Arguing that the debt has been brought to heel for the next decade, Mr. O’Brien writes:
The debate is over, and the deficit hawks lost. After years of warnings about trillion dollar deficits as far as the eye could see, it turns out they just couldn’t see far enough: the budget is moving quickly — too quickly — towards balance even without a “grand” bargain.
In other words, we are not Greece. The debt doesn’t need to be “fixed.”
Federal debt would grow rapidly from its already high level, exceeding 90 percent of GDP in 2022. After that, the growing imbalance between revenues and spending, combined with spiraling interest payments, would swiftly push debt to higher and higher levels. Debt as a share of GDP would exceed its historical peak of 109 percent by 2026, and it would approach 200 percent in 2037.

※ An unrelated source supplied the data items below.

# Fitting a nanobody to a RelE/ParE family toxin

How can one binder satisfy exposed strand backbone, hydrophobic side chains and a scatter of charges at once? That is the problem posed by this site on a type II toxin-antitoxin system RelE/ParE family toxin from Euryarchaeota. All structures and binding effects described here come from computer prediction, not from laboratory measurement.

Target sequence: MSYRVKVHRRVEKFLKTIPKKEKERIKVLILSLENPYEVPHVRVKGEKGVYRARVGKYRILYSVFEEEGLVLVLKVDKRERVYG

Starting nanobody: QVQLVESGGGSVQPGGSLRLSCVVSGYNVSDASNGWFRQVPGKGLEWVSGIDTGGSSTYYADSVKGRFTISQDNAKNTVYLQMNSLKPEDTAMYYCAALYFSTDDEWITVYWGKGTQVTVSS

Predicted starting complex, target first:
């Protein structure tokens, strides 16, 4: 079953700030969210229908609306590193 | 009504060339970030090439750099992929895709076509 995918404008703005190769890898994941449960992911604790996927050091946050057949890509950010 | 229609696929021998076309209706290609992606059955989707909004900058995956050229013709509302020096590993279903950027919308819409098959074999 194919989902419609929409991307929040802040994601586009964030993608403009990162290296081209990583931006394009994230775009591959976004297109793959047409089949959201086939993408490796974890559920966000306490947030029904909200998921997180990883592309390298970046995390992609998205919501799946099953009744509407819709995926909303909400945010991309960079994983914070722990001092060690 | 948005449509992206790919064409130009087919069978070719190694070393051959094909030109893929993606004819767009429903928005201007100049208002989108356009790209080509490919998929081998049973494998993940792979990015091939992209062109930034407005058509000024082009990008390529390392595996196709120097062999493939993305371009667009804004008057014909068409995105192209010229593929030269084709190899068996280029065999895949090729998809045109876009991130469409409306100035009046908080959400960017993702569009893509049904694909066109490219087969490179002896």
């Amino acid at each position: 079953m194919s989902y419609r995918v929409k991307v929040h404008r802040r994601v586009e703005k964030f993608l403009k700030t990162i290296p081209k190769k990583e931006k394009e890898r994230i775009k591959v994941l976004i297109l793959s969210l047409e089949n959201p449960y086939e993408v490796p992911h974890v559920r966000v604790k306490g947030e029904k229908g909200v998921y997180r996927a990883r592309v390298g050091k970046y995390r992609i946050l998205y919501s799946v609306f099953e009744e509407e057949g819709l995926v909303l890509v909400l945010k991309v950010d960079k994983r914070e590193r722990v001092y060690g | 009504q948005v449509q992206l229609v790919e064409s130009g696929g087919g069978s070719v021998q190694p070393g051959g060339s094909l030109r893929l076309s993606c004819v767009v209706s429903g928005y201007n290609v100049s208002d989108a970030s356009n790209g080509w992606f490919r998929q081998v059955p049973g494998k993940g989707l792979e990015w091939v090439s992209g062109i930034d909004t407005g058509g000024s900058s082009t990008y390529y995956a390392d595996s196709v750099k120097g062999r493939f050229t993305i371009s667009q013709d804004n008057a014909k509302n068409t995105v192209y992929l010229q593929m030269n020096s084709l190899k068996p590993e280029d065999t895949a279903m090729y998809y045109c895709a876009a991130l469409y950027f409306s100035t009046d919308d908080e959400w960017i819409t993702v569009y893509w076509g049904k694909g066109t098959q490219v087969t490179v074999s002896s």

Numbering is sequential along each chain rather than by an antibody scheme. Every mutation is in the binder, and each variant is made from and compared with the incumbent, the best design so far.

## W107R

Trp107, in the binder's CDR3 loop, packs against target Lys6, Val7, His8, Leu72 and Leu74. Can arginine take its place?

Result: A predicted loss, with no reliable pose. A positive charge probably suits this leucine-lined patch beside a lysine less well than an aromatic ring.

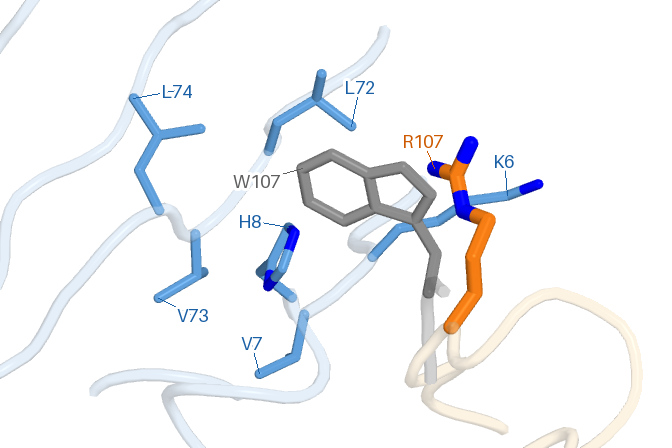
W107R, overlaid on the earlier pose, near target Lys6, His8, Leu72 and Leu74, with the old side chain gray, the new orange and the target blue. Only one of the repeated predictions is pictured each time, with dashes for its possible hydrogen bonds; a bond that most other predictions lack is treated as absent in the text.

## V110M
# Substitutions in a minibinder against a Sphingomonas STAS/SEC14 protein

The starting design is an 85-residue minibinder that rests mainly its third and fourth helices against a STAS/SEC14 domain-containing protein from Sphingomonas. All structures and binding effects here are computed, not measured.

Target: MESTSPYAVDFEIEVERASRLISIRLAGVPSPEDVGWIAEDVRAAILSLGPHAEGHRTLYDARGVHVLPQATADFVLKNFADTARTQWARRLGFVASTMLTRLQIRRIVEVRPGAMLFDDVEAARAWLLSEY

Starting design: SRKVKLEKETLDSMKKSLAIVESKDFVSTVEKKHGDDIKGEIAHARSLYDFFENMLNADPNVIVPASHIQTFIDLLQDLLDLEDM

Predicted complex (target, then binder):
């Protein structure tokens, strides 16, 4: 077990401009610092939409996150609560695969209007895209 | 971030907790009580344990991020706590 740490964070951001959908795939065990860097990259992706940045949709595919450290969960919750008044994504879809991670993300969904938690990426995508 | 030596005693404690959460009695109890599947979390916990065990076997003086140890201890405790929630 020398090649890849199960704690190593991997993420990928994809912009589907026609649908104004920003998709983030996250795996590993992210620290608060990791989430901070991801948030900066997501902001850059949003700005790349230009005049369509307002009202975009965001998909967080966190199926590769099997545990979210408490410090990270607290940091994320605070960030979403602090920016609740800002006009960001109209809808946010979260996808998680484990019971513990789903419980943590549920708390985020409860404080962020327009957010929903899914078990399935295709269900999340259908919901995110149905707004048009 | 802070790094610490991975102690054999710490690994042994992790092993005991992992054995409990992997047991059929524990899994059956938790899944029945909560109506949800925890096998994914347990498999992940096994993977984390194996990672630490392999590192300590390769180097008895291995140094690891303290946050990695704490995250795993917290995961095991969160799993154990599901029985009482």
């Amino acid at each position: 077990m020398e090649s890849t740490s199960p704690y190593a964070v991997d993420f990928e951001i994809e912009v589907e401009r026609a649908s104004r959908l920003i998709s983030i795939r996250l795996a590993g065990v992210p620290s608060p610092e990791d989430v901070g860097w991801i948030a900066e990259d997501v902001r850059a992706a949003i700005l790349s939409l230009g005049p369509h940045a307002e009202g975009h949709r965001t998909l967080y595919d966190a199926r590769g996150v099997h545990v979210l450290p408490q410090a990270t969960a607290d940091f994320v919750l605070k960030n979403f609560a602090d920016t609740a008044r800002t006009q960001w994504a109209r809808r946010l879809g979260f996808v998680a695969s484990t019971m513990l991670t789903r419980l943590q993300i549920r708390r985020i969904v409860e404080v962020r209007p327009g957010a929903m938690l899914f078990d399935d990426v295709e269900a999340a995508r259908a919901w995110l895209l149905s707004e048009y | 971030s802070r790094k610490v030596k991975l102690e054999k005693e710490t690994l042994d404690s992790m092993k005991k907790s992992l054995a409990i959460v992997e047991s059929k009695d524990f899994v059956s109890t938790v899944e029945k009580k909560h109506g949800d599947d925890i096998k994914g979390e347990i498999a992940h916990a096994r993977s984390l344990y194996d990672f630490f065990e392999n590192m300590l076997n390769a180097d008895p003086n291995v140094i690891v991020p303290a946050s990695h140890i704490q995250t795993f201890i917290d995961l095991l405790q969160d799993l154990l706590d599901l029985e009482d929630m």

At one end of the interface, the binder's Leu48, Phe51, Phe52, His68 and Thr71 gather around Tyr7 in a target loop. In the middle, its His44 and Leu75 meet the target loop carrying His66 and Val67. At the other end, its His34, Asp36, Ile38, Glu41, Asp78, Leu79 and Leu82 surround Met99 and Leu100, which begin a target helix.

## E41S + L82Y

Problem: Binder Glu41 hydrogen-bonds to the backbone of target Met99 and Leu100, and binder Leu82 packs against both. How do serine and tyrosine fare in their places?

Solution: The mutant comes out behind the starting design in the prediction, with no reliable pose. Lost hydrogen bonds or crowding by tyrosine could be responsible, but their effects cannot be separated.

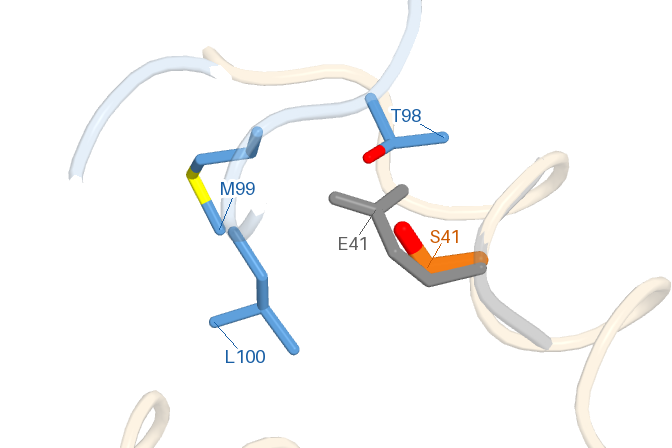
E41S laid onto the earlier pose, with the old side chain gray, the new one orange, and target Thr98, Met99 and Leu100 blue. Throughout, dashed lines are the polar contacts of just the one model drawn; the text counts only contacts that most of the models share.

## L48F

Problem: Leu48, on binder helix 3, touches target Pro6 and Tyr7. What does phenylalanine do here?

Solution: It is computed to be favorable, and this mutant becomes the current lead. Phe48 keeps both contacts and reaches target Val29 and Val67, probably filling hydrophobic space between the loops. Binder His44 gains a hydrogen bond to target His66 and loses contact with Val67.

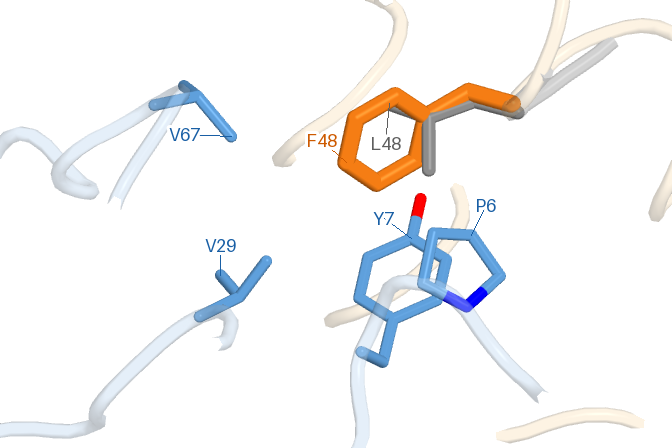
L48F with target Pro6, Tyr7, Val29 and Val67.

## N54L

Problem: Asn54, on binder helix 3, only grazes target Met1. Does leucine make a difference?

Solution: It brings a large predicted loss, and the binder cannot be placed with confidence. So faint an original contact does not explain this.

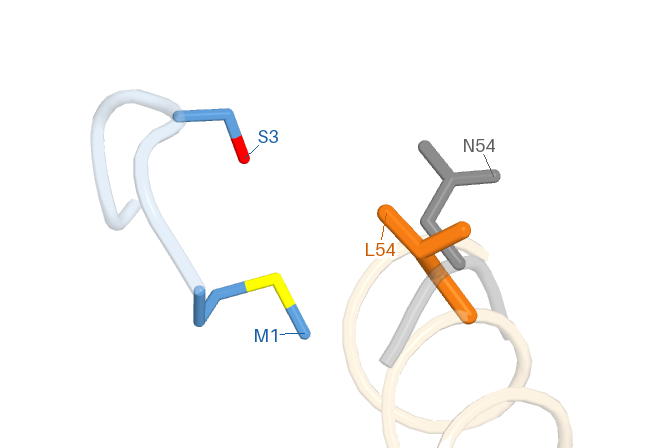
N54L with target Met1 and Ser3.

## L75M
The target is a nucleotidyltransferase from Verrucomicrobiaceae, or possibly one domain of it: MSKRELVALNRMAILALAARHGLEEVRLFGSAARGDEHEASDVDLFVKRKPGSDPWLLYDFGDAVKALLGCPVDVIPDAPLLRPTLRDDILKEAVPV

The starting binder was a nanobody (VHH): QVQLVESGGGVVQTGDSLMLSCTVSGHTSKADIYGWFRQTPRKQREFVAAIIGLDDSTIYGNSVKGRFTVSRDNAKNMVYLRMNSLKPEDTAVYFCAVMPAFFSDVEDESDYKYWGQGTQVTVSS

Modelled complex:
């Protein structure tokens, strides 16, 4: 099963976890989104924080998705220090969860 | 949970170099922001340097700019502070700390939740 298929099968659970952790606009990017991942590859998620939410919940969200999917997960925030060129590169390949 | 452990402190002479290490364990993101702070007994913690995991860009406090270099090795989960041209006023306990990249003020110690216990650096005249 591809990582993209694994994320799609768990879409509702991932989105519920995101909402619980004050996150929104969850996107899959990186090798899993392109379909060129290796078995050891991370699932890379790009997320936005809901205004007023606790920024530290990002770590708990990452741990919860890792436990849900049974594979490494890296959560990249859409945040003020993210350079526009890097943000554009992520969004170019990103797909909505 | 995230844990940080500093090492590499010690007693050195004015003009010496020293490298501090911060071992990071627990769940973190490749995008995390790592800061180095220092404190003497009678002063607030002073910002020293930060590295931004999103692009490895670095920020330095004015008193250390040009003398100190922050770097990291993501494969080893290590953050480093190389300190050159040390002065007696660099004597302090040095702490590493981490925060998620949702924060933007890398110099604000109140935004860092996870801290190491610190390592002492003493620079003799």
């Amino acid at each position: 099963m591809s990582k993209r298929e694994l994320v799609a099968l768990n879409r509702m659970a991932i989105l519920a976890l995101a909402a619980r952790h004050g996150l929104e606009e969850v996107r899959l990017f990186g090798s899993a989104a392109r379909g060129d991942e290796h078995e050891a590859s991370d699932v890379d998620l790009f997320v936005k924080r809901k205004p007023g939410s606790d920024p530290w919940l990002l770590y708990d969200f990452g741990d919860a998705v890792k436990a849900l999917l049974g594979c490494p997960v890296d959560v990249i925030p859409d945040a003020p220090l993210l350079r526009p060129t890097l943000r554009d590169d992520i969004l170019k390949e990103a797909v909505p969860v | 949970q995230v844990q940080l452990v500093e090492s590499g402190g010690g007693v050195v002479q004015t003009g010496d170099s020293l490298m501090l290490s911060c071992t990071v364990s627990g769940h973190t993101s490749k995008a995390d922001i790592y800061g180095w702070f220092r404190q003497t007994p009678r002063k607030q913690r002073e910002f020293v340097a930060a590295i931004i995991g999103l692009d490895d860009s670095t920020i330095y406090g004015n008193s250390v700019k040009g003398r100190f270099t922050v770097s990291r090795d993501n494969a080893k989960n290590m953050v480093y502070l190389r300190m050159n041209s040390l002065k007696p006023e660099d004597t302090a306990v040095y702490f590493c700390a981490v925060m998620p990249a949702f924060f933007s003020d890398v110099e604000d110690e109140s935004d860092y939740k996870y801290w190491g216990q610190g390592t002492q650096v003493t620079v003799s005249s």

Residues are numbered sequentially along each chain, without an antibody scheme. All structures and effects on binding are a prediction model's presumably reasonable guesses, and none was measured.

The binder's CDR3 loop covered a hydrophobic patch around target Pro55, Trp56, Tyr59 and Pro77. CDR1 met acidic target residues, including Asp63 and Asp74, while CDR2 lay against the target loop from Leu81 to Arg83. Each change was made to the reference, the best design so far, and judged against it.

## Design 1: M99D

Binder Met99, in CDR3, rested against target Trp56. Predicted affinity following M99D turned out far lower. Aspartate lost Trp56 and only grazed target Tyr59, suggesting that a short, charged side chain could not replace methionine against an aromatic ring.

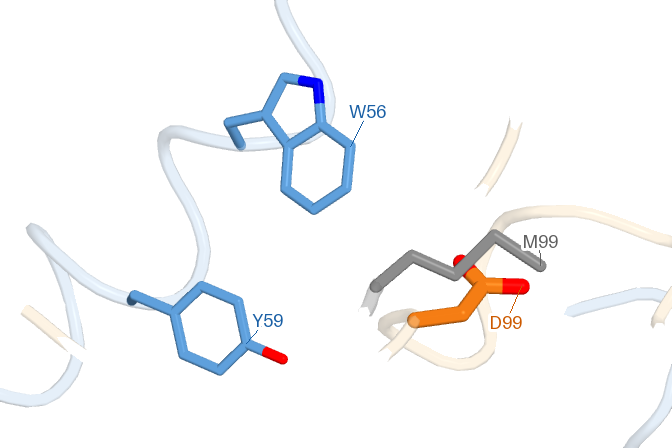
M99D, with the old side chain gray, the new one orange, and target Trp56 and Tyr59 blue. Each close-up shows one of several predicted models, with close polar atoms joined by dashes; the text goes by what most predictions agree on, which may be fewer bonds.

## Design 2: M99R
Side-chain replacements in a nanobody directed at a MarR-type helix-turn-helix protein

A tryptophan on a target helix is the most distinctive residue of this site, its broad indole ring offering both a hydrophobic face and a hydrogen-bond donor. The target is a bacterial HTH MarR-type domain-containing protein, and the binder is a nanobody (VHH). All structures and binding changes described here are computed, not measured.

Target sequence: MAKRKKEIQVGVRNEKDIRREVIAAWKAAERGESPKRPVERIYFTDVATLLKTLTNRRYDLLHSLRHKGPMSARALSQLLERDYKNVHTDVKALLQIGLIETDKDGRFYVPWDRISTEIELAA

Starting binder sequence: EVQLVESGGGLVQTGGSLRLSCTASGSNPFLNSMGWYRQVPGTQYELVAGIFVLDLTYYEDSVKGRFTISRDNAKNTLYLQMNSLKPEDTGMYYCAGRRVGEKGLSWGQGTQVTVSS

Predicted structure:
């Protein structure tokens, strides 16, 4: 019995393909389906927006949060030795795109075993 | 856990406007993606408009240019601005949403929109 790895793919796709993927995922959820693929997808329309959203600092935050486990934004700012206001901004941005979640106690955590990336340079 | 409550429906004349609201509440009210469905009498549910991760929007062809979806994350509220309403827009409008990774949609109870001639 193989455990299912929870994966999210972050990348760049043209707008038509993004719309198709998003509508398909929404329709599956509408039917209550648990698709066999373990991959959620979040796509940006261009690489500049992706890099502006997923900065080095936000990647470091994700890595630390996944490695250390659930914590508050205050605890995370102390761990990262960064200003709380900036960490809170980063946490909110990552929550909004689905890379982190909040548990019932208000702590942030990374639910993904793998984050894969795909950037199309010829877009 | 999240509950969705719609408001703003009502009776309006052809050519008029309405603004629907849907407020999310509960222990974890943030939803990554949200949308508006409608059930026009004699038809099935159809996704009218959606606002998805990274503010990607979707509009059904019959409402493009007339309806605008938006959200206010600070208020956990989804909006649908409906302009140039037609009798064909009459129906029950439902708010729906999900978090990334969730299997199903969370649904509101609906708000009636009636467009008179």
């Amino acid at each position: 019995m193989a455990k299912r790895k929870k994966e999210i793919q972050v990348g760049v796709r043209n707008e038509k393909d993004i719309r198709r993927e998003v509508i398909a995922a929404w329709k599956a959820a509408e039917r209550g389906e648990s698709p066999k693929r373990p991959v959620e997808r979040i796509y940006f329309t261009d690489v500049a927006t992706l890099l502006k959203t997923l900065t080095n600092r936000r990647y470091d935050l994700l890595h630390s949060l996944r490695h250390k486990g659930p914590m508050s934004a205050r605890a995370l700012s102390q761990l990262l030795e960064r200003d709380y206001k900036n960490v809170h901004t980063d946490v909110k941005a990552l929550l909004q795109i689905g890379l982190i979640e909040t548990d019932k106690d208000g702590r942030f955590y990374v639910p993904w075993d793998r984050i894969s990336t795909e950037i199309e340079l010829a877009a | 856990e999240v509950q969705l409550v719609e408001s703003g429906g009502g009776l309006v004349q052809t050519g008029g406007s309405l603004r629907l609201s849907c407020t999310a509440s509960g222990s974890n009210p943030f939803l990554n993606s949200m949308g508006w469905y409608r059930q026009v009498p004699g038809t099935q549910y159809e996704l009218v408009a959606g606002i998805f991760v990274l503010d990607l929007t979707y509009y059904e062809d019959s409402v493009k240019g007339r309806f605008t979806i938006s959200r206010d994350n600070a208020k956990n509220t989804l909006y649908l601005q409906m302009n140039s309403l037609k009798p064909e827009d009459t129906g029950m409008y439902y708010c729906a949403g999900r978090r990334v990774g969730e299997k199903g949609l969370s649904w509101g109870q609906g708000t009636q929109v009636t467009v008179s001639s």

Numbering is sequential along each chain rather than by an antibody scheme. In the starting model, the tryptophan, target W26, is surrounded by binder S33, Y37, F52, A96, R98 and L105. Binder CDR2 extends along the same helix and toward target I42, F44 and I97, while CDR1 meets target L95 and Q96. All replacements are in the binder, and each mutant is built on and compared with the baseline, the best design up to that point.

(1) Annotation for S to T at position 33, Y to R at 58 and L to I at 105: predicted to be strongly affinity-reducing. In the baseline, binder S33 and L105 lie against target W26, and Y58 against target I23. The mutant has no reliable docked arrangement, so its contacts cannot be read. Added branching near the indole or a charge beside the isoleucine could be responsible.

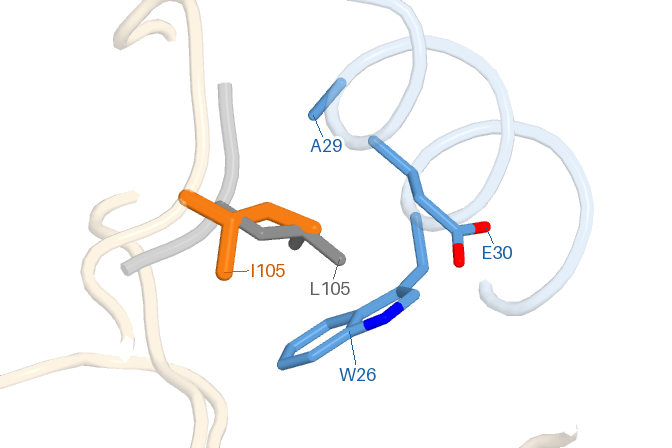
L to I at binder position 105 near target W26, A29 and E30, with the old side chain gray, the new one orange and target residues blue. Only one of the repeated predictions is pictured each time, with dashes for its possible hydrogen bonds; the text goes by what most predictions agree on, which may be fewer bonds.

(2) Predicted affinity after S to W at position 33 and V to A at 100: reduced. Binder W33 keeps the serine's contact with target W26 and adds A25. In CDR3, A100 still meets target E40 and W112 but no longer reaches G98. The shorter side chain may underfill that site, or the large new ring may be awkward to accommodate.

What does that mean? CBO again:
Such high and rising debt later in the coming decade would have serious negative consequences: When interest rates return to higher (more typical) levels, federal spending on interest payments would increase substantially. Moreover, because federal borrowing reduces national saving, over time the capital stock would be smaller and total wages would be lower than they would be if the debt was reduced. In addition, lawmakers would have less flexibility than they would have if debt levels were lower to use tax and spending policy to respond to unexpected challenges. Finally, a large debt increases the risk of a fiscal crisis, during which investors would lose so much confidence in the government’s ability to manage its budget that the government would be unable to borrow at affordable rates.
That is not off in the Buck Rogers future — that’s around the time kids being born today get out of college.
And, of course, it’s worse than that. Mr. O’Brien bases some of his optimism on a CBO estimate that we will spend about $600 billion less on Social Security, Medicare, and Medicaid in the next decade than had been projected under the last forecast. But even if that comes to pass, Mr. O’Brien is ignoring the biggest piece of the entitlement picture: the unfunded liabilities. There are basically three important pieces to the fiscal picture when it comes to the entitlements: money in, money out, and future benefits promised. The CBO has indeed forecast that the money-out picture for the entitlements is $600 billion better than under its last projection, which is great — but which is dwarfed by the accumulation of unfunded promises of future benefits under those programs during the same time, which amounts to trillions of dollars a year. As Chris Cox and Bill Archer put it:
When the accrued expenses of the government’s entitlement programs are counted, it becomes clear that to collect enough tax revenue just to avoid going deeper into debt would require over $8 trillion in tax collections annually. That is the total of the average annual accrued liabilities of just the two largest entitlement programs, plus the annual cash deficit.
The no-problem-here argument also ignores the problem of state and local debt — and how’s that working out for Detroit?